Putusan pailit hanya dapat dijatuhkan oleh Pengadilan Niaga, baik atas permohonan kreditur maupun permohonan perusahaan itu sendiri. Jika dinyatakan pailit, maka seluruh aset perusahaan akan dikelola oleh kurator yang ditunjuk pengadilan. Aset tersebut kemudian dilelang untuk melunasi utang kepada para kreditur.
Sidang kepailitan digelar maksimal 20 hari setelah permohonan diajukan. Debitur maupun kreditur berhak hadir dan memberikan pembelaan, bahkan perusahaan yang diputus pailit masih bisa mengajukan kasasi ke Mahkamah Agung.

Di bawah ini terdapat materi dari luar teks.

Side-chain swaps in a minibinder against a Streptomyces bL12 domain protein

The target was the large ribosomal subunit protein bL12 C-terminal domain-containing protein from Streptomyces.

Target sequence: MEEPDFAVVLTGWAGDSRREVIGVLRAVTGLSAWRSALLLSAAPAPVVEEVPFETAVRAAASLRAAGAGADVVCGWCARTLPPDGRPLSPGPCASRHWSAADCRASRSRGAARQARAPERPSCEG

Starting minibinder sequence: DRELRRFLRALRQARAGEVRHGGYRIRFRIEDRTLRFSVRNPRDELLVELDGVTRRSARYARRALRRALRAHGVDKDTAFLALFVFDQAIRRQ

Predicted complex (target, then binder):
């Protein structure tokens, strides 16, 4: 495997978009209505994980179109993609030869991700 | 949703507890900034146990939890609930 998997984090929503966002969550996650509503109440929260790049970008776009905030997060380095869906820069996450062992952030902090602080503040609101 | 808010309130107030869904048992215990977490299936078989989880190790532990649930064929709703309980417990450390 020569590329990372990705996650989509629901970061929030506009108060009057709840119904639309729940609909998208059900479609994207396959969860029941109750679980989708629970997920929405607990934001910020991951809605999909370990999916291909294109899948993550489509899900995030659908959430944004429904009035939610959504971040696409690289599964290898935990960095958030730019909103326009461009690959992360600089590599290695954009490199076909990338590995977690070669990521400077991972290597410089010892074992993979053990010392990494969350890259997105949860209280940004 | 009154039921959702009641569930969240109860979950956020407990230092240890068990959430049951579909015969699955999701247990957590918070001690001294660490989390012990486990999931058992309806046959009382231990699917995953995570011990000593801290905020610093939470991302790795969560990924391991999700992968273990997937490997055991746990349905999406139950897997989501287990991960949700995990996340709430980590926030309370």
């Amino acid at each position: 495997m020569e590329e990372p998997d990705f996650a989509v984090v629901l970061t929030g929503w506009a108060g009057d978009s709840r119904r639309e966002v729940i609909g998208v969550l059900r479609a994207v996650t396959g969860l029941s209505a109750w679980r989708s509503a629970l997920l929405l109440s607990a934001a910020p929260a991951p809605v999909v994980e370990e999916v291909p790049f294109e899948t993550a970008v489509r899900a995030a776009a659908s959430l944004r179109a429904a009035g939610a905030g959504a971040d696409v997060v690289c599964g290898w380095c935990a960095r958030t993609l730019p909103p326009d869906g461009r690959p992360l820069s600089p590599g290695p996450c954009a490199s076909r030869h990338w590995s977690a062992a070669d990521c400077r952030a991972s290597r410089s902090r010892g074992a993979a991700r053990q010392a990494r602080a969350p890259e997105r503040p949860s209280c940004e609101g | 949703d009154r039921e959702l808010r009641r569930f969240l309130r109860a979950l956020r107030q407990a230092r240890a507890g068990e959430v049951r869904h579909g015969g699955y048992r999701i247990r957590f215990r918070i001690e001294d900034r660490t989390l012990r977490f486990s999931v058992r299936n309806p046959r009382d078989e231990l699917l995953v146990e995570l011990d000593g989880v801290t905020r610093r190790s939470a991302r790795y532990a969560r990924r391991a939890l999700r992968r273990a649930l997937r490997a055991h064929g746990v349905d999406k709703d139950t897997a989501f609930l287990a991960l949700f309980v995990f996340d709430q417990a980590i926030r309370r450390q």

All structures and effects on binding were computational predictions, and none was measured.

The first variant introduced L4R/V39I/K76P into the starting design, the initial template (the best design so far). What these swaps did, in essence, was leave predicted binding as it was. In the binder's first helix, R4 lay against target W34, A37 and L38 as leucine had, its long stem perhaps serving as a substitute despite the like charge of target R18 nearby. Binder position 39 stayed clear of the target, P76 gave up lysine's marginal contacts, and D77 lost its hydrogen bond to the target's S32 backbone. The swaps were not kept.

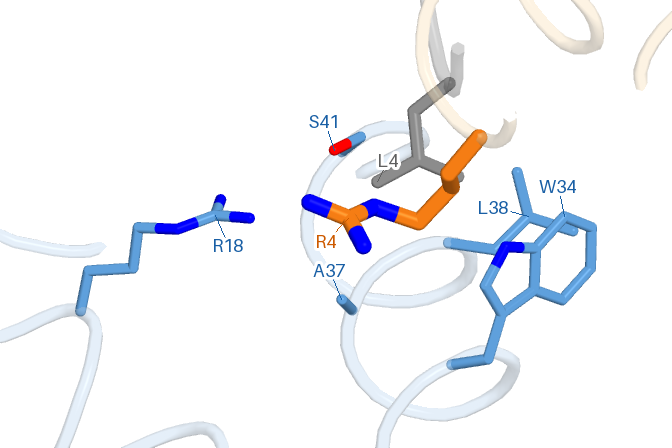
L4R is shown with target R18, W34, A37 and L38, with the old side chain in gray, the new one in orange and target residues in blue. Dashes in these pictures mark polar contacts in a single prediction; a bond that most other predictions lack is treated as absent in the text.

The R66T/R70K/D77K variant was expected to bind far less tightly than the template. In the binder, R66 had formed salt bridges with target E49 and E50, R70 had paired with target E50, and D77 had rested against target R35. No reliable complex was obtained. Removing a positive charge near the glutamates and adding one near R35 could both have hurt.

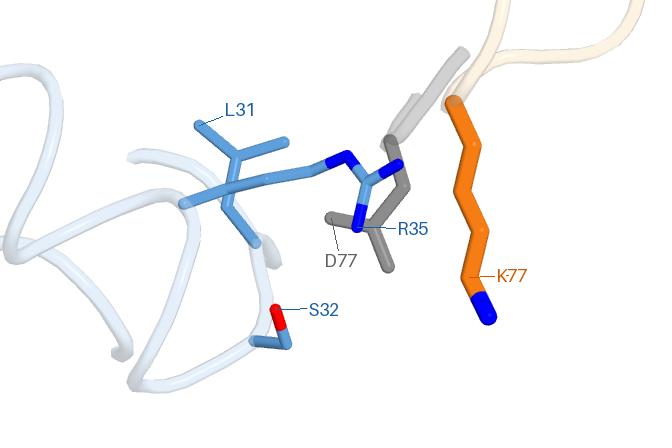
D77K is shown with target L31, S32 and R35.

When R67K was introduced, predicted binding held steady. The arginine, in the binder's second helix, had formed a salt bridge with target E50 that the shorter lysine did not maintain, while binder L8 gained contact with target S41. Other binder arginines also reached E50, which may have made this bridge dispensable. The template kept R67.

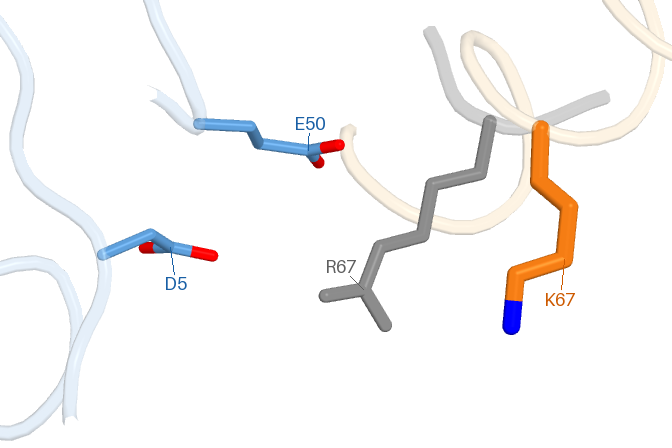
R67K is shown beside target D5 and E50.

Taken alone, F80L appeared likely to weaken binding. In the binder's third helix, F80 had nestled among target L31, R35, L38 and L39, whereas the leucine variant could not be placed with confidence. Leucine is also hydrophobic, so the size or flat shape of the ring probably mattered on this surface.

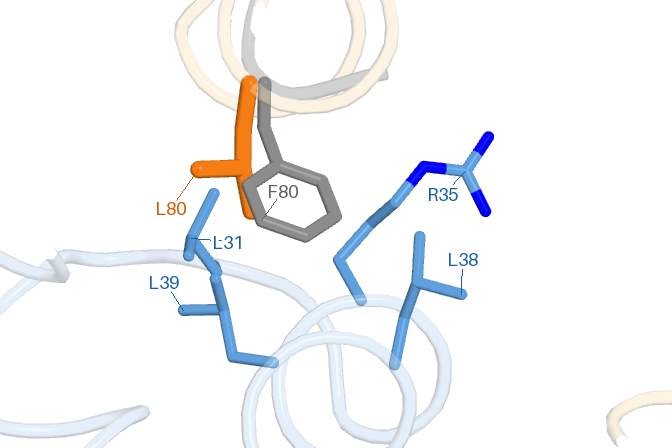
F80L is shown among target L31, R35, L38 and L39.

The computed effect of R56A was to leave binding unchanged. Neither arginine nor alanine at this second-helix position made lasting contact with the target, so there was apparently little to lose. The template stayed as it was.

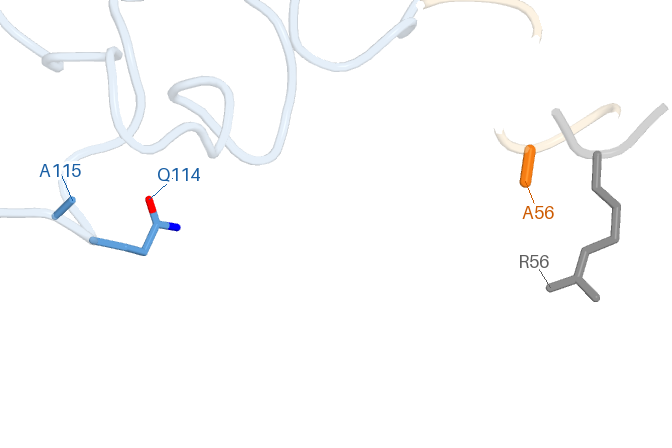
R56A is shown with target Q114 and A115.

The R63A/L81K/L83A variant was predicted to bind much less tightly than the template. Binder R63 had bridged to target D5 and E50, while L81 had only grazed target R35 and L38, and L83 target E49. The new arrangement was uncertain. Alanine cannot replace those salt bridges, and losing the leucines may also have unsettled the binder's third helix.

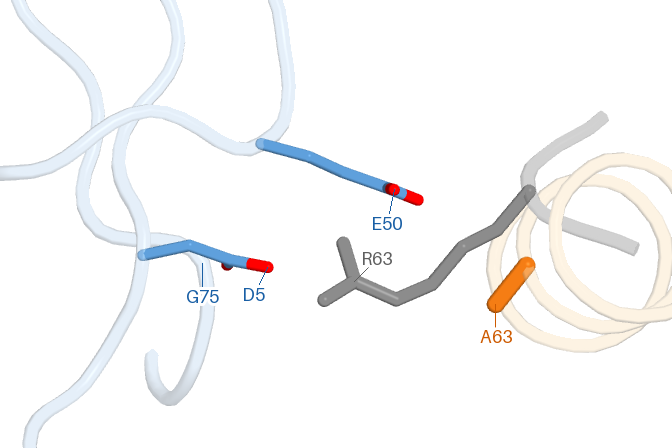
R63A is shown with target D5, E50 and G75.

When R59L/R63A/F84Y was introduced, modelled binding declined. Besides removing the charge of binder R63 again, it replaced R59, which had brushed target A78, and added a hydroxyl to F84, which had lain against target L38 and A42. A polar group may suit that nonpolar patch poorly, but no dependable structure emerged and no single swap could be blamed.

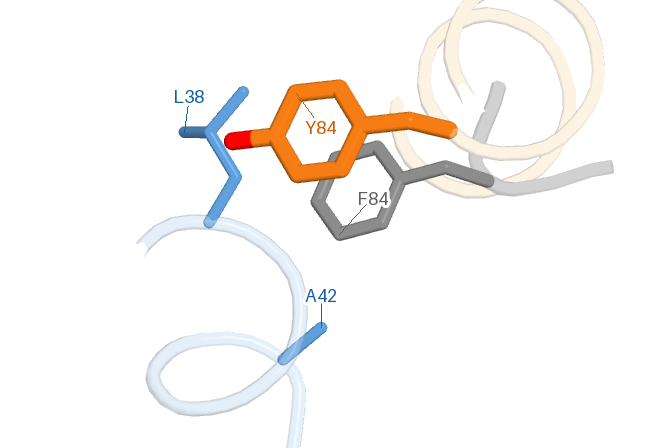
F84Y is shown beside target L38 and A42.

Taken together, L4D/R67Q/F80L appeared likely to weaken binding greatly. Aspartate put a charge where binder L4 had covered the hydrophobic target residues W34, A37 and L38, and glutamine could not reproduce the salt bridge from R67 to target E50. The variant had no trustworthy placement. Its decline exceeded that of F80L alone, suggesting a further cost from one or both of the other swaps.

Menariknya, sebuah perusahaan bisa saja dinyatakan pailit meski kondisi keuangannya sehat, selama memenuhi unsur hukum kepailitan.
Berbeda dengan pailit, bangkrut lebih merujuk pada kondisi keuangan perusahaan yang tidak sehat hingga akhirnya gulung tikar. Kebangkrutan biasanya disebabkan oleh kerugian besar, kesalahan manajemen, hingga faktor eksternal seperti kondisi ekonomi global.